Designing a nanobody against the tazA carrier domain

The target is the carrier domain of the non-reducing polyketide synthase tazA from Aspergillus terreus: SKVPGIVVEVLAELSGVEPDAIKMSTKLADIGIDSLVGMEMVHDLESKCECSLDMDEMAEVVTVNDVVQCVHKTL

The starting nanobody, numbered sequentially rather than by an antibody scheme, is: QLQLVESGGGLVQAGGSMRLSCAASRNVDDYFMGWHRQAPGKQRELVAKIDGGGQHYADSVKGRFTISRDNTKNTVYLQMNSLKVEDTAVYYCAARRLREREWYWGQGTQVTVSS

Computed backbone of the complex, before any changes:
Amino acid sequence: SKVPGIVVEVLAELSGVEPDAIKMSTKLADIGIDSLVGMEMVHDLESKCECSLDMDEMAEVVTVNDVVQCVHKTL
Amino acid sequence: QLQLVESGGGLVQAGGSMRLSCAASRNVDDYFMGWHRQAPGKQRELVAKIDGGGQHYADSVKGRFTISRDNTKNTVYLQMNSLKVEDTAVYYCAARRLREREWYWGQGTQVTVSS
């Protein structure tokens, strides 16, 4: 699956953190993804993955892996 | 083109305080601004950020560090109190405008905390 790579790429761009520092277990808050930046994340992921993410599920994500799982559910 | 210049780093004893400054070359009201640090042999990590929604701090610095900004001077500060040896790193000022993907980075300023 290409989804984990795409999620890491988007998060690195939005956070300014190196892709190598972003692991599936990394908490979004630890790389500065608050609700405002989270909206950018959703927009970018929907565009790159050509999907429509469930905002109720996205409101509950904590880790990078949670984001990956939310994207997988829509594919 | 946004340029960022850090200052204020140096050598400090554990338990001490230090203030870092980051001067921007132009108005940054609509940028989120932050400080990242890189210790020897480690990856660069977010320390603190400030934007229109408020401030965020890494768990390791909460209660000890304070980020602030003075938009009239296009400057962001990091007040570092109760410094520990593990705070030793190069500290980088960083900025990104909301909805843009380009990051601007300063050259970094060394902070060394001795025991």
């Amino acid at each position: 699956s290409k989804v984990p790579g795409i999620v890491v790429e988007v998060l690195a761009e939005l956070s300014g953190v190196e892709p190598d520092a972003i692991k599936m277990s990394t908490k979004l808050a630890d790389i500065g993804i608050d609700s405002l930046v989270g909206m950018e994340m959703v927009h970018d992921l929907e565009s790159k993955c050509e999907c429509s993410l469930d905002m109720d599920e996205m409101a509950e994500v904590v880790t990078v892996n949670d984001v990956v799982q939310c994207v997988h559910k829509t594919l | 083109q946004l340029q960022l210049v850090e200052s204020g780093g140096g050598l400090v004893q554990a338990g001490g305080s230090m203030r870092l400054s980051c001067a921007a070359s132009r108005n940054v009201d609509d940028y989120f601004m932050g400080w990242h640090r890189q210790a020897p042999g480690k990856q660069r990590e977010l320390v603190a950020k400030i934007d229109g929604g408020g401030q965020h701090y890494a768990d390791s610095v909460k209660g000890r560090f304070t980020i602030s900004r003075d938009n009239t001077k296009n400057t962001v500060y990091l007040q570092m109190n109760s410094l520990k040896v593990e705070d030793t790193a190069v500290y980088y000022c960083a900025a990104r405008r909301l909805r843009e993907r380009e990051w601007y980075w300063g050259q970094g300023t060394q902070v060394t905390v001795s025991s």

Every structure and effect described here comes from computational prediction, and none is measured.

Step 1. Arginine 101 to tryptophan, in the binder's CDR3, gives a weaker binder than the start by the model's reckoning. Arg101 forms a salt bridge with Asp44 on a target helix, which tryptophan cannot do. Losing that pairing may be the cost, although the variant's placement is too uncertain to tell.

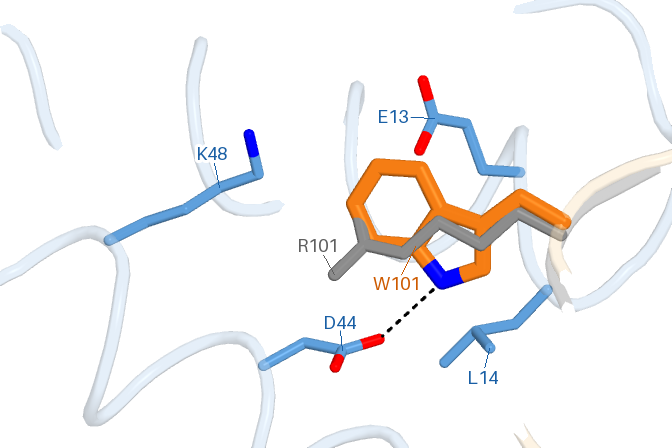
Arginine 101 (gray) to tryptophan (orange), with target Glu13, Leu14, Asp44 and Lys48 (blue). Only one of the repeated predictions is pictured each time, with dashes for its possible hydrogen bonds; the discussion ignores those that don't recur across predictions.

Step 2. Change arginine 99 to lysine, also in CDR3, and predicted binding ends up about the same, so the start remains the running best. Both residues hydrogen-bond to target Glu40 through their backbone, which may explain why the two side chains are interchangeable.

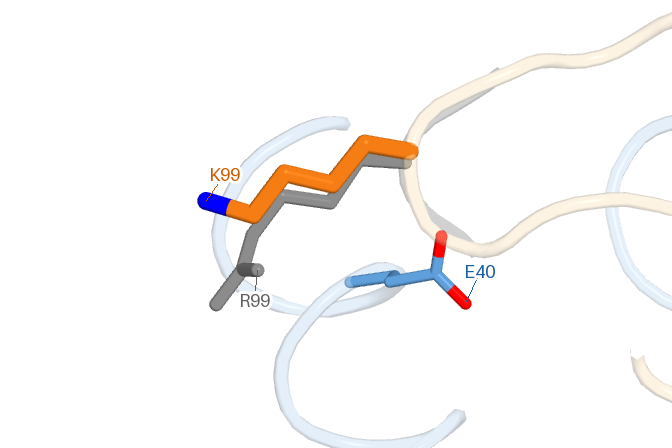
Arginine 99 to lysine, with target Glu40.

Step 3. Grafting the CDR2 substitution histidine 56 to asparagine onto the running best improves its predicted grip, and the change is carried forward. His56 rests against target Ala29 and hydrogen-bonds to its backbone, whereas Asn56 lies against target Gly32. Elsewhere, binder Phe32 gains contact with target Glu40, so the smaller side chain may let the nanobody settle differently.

----

=== Problem statement ===
In the data above, find each line where the string "which" appears, then copy it.

=== Exercise result ===
Step 1. Arginine 101 to tryptophan, in the binder's CDR3, gives a weaker binder than the start by the model's reckoning. Arg101 forms a salt bridge with Asp44 on a target helix, which tryptophan cannot do. Losing that pairing may be the cost, although the variant's placement is too uncertain to tell.
Step 2. Change arginine 99 to lysine, also in CDR3, and predicted binding ends up about the same, so the start remains the running best. Both residues hydrogen-bond to target Glu40 through their backbone, which may explain why the two side chains are interchangeable.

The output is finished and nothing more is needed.